Iraq’s Interior Ministry, which is headed by Al-Maliki himself, is among the most corrupt government departments in Iraq, raising concern that a greater security threat may come from within the system from the top commanders down to soldiers who man checkpoints. Internal reports on corruption by the ministry’s inspector general have specifically cited the bribery of checkpoint guards.
Senior police officers are reportedly buying their authority over particular neighbourhoods by bribing politicians while junior officers pay their seniors monthly stipends and everyone gets a return on their investment by extorting money from families of detainees who are arrested on false charges. The government inaction to investigate and bring criminal charges against Iraqi officials and businessmen who are believed to be responsible for the death of so many people and the reluctance to remove the device from checkpoints are quite puzzling.

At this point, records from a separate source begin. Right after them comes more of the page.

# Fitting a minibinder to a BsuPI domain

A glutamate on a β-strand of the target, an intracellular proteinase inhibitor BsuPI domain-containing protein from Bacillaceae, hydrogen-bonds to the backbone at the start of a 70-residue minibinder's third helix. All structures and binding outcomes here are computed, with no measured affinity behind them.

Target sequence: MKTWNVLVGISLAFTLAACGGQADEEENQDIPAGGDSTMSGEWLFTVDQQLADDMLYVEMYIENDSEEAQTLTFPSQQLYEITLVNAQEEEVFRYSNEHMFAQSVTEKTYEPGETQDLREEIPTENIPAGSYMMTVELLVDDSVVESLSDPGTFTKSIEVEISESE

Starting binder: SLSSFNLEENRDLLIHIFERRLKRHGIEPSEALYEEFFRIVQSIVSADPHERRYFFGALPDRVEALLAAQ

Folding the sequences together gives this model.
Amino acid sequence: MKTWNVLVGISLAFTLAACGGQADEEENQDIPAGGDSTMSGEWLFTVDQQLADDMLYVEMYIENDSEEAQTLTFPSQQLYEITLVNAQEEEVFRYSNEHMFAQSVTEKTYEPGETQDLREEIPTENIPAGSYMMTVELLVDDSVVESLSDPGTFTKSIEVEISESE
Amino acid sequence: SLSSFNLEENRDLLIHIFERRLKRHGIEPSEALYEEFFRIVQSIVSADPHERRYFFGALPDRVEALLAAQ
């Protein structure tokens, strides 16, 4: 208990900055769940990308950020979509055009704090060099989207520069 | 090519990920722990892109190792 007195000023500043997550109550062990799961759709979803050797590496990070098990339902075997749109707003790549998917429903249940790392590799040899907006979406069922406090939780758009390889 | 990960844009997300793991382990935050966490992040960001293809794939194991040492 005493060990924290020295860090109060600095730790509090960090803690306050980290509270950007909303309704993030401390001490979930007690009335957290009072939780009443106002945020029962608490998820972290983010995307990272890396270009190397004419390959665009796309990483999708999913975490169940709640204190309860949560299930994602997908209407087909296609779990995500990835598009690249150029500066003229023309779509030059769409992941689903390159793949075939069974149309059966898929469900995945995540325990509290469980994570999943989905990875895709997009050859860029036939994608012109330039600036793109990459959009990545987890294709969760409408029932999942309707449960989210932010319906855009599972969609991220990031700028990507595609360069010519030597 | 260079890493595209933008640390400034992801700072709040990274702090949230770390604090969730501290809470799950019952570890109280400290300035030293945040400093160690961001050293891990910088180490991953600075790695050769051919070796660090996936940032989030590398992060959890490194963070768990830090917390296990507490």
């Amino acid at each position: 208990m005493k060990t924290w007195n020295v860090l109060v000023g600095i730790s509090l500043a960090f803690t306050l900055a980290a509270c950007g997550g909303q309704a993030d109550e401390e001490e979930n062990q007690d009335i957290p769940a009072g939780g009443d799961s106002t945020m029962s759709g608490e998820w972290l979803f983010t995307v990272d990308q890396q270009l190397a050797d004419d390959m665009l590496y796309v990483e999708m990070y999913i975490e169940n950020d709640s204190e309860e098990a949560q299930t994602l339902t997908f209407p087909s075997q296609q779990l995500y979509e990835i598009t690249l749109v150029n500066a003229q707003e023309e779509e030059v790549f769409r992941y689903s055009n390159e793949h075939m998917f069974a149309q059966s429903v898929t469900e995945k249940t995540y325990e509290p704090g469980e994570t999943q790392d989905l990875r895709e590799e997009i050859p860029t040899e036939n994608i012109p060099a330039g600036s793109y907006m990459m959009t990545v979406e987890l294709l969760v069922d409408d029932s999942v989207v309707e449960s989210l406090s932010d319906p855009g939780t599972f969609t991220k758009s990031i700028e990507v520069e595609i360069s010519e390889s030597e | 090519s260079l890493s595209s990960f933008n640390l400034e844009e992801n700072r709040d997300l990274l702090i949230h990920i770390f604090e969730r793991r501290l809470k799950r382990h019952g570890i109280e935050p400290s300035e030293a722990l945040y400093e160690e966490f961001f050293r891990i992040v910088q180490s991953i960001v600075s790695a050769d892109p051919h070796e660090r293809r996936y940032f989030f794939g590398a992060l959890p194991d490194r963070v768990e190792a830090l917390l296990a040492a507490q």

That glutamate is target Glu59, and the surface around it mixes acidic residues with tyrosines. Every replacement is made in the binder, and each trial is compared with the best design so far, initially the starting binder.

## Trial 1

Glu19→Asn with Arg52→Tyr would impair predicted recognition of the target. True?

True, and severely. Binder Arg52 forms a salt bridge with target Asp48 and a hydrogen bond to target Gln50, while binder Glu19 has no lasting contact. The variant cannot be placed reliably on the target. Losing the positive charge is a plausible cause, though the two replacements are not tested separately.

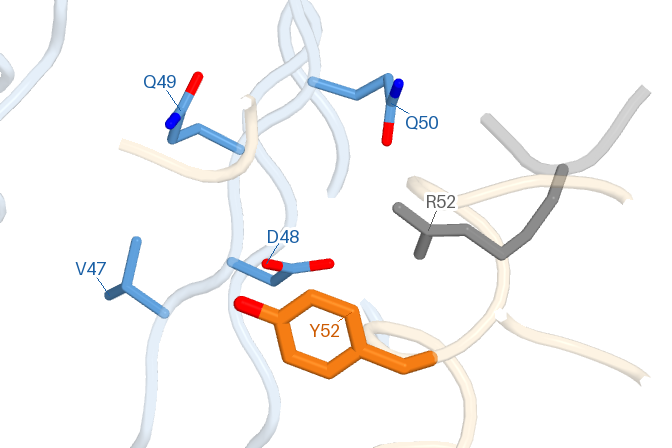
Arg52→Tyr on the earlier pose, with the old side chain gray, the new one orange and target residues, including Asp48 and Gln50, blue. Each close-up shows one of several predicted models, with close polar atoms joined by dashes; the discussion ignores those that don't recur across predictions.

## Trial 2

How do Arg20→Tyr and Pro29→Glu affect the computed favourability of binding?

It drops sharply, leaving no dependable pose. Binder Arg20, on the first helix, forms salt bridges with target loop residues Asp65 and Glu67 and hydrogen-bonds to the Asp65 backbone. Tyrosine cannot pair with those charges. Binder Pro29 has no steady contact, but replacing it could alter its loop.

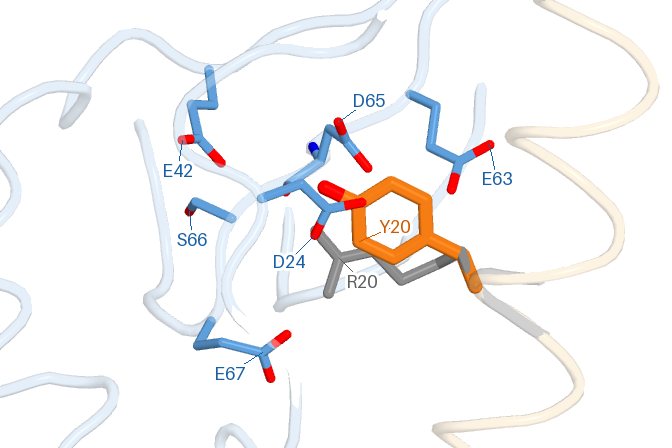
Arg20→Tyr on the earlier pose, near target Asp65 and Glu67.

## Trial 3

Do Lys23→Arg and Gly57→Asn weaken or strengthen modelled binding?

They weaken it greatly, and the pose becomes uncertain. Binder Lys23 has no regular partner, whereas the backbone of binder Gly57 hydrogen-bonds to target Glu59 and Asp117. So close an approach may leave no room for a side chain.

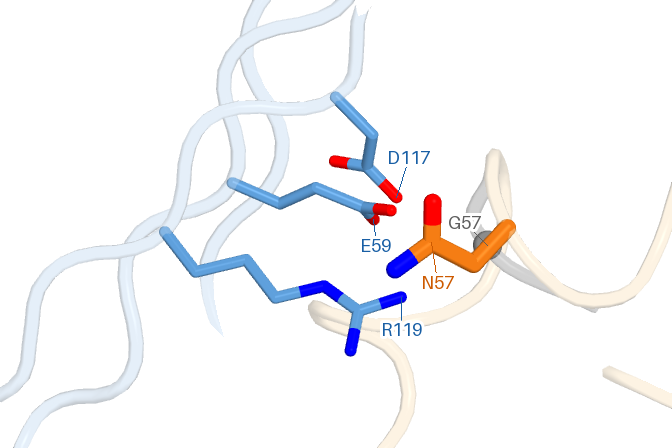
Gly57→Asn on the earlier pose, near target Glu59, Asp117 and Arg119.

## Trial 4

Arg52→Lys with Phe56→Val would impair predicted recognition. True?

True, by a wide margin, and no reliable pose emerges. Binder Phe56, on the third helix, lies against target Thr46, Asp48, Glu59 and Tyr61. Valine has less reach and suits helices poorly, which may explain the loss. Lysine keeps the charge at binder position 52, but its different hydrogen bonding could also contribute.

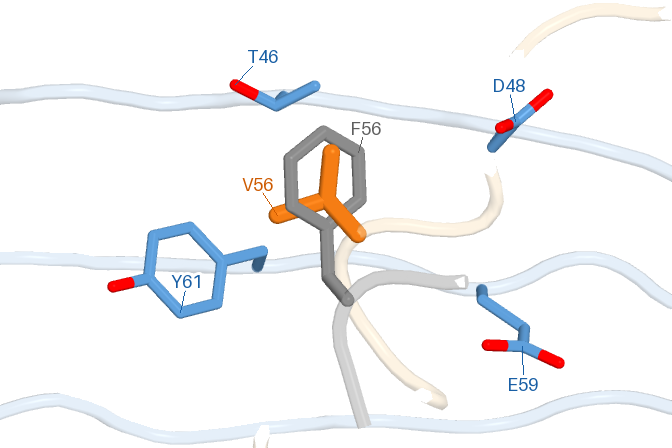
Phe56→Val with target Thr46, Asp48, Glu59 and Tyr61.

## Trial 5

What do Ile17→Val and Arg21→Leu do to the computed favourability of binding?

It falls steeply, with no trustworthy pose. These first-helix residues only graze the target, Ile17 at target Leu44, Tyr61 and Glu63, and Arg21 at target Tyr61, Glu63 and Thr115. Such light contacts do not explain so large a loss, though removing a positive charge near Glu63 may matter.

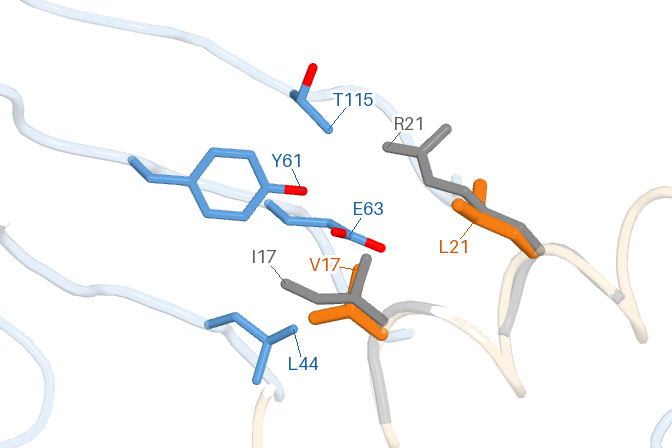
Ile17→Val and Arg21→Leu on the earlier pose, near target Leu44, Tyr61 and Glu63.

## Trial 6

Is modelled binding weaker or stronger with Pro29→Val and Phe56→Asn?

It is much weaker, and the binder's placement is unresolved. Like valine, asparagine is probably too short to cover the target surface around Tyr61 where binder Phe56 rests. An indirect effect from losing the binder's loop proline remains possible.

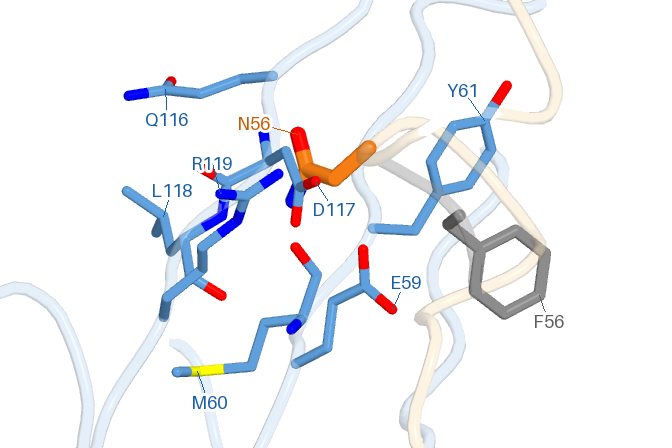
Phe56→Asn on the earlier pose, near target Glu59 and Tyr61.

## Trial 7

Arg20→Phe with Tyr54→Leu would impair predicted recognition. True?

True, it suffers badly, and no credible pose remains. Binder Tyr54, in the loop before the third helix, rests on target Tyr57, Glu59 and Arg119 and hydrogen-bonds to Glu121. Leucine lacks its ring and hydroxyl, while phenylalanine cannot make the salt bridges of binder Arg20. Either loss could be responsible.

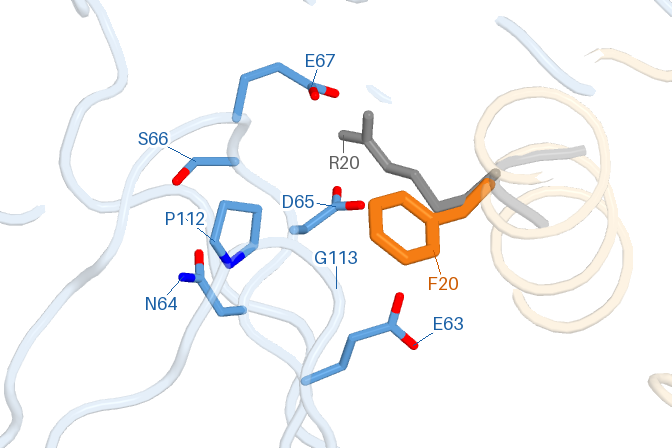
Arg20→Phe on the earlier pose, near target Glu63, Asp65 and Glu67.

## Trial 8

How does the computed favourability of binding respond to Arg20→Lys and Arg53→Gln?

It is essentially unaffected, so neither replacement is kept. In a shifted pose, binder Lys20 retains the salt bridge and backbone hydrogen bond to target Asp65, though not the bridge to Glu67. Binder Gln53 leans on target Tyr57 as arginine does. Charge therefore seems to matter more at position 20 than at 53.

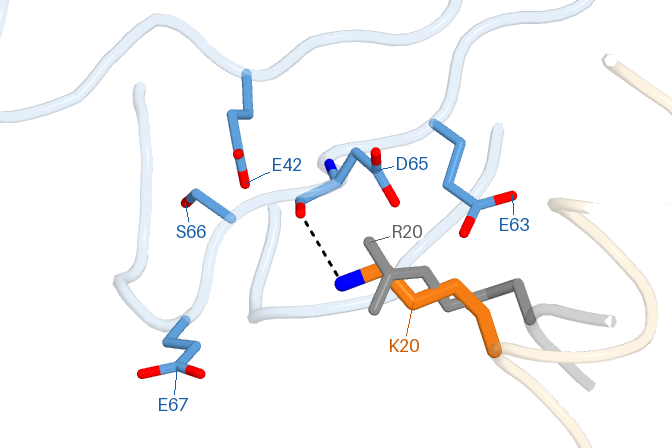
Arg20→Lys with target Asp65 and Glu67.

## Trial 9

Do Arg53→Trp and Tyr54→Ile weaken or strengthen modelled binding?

Many Iraqis wonder why only one official was convicted and sent to jail for his part in the detectors’ scandal. They believe that the case involves many top officials at the Interior Ministry and the government whose signatures are required to make the deal. Other Iraqis question the security strategy of army and police commanders who have kept the devices operational at checkpoints despite the fact that they are ineffective.
Suicide bombers are still able to get explosives through checkpoints where these devices are used to kill people and destroy buildings. Demands are increasing for investigation and retribution.
On Saturday, Shia cleric Muqtada Al-Sadr told Al-Maliki, who is also commander-in-chief of the armed forces, to apologise for the bogus detectors’ deal and “to exonerate” himself before the country’s judiciary and parliament. Al-Sadr also urged the government to order security forces to stop using the device at checkpoints, and demanded compensations to the victims and their families.